*Study material*:
# # # # #
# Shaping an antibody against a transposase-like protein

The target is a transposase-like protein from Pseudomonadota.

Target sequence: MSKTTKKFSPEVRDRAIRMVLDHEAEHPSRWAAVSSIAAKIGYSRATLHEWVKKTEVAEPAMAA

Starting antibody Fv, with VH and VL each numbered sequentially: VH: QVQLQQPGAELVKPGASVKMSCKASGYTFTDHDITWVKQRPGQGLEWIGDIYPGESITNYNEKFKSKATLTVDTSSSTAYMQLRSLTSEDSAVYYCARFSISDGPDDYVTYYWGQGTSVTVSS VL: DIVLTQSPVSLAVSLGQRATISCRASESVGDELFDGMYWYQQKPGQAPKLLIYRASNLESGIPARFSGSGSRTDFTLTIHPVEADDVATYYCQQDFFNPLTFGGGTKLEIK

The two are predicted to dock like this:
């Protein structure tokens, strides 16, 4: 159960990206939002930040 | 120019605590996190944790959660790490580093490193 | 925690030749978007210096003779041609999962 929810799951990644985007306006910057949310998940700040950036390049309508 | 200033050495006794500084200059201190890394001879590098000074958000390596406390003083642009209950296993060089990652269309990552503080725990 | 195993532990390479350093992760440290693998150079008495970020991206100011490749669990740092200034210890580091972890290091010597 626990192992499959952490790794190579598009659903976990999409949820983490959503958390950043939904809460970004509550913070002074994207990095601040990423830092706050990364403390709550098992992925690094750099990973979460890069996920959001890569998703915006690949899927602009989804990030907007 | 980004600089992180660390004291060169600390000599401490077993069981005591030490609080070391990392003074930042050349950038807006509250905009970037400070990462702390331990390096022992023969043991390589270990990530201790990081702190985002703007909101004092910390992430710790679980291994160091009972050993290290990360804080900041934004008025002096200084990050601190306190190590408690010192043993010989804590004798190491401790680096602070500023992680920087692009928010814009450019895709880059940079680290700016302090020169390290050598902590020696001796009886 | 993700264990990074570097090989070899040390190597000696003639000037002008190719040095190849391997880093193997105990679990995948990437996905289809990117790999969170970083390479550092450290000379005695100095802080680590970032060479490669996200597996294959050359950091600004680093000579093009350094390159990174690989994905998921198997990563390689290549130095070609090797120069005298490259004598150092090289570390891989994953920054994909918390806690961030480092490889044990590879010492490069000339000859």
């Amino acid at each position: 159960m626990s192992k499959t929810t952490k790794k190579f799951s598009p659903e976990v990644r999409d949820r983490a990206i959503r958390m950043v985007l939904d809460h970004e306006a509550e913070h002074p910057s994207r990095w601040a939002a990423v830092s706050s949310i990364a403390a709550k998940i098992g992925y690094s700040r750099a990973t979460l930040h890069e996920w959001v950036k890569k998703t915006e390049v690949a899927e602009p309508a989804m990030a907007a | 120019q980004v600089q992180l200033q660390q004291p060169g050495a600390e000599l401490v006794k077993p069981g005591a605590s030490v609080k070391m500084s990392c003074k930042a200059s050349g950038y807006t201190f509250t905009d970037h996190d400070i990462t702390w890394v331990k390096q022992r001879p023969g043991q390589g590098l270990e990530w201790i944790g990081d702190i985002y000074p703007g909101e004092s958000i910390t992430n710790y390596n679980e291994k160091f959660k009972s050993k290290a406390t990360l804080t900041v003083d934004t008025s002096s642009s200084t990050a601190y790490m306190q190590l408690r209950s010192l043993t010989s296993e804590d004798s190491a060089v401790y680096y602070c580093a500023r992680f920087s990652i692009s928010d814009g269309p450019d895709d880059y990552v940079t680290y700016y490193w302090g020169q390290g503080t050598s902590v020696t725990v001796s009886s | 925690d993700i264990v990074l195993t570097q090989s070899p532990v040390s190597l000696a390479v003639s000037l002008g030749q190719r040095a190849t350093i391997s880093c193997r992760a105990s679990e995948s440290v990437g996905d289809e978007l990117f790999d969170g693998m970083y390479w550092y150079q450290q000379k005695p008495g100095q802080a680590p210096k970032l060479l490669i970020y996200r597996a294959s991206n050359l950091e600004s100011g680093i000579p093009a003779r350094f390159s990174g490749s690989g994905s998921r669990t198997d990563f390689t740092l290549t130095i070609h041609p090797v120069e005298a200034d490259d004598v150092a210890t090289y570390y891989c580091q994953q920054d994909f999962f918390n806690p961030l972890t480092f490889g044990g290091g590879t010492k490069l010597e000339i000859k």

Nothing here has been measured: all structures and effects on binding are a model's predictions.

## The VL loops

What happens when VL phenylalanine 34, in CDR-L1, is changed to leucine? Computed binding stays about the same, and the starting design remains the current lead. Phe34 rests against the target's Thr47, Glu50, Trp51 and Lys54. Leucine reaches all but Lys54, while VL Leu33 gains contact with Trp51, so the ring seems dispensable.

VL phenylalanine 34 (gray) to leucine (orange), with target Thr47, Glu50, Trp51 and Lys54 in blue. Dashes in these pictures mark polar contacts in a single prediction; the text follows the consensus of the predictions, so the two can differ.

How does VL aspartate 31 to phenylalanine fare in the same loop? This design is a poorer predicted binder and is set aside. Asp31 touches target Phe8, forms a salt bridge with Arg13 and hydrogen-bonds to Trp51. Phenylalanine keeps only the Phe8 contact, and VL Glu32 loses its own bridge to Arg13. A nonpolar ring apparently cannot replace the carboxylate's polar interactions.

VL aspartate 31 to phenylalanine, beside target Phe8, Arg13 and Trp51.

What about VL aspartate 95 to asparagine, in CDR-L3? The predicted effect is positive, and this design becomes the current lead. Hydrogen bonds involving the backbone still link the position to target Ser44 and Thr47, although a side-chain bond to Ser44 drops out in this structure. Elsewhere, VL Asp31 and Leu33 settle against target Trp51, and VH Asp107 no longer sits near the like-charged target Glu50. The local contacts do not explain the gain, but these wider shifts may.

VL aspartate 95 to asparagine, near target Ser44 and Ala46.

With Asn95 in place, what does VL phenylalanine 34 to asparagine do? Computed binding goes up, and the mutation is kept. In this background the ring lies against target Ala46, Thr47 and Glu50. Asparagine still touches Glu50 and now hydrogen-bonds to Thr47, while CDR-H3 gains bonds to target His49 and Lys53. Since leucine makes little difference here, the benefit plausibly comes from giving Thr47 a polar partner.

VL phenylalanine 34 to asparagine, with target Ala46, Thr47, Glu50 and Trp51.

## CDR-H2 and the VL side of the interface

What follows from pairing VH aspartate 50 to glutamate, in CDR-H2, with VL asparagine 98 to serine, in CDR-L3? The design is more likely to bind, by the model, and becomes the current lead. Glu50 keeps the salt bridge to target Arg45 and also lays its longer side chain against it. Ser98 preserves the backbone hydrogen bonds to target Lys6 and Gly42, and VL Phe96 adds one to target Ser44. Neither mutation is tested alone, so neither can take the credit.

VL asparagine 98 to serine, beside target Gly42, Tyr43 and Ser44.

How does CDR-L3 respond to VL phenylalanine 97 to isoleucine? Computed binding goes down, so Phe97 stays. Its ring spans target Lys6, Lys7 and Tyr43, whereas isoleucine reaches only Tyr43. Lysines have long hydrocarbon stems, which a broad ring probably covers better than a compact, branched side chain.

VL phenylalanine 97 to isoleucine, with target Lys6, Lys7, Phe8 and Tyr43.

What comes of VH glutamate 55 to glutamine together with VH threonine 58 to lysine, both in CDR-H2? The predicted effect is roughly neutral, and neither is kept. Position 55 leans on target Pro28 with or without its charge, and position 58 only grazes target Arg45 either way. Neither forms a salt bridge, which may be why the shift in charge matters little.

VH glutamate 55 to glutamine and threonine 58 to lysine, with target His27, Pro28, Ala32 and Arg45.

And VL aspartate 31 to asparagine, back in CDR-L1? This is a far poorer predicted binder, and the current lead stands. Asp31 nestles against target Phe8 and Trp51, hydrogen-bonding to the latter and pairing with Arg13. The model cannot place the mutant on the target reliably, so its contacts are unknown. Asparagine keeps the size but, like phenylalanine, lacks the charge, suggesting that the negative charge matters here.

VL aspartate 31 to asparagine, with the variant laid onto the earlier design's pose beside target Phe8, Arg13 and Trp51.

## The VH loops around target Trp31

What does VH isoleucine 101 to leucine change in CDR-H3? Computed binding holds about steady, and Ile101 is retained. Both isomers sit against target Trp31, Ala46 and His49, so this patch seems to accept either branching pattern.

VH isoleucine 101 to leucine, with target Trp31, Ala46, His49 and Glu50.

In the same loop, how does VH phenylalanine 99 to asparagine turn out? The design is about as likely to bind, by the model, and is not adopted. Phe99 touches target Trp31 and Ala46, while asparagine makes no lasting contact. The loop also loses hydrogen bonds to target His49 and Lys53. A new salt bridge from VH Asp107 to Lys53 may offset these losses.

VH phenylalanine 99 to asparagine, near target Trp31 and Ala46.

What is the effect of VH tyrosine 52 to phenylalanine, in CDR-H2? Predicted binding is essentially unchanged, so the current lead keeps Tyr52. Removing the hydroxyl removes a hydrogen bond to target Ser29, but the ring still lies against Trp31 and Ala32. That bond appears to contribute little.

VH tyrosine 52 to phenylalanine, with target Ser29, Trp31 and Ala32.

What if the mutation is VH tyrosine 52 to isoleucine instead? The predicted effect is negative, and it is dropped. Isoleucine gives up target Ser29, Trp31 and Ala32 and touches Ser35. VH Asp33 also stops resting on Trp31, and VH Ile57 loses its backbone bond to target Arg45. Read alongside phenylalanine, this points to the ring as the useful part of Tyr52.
# # # # #
*Exercise goal*:
Select every line of the material above holding the word "loops" and copy it.

*Response to this exercise*:
## The VL loops
## The VH loops around target Trp31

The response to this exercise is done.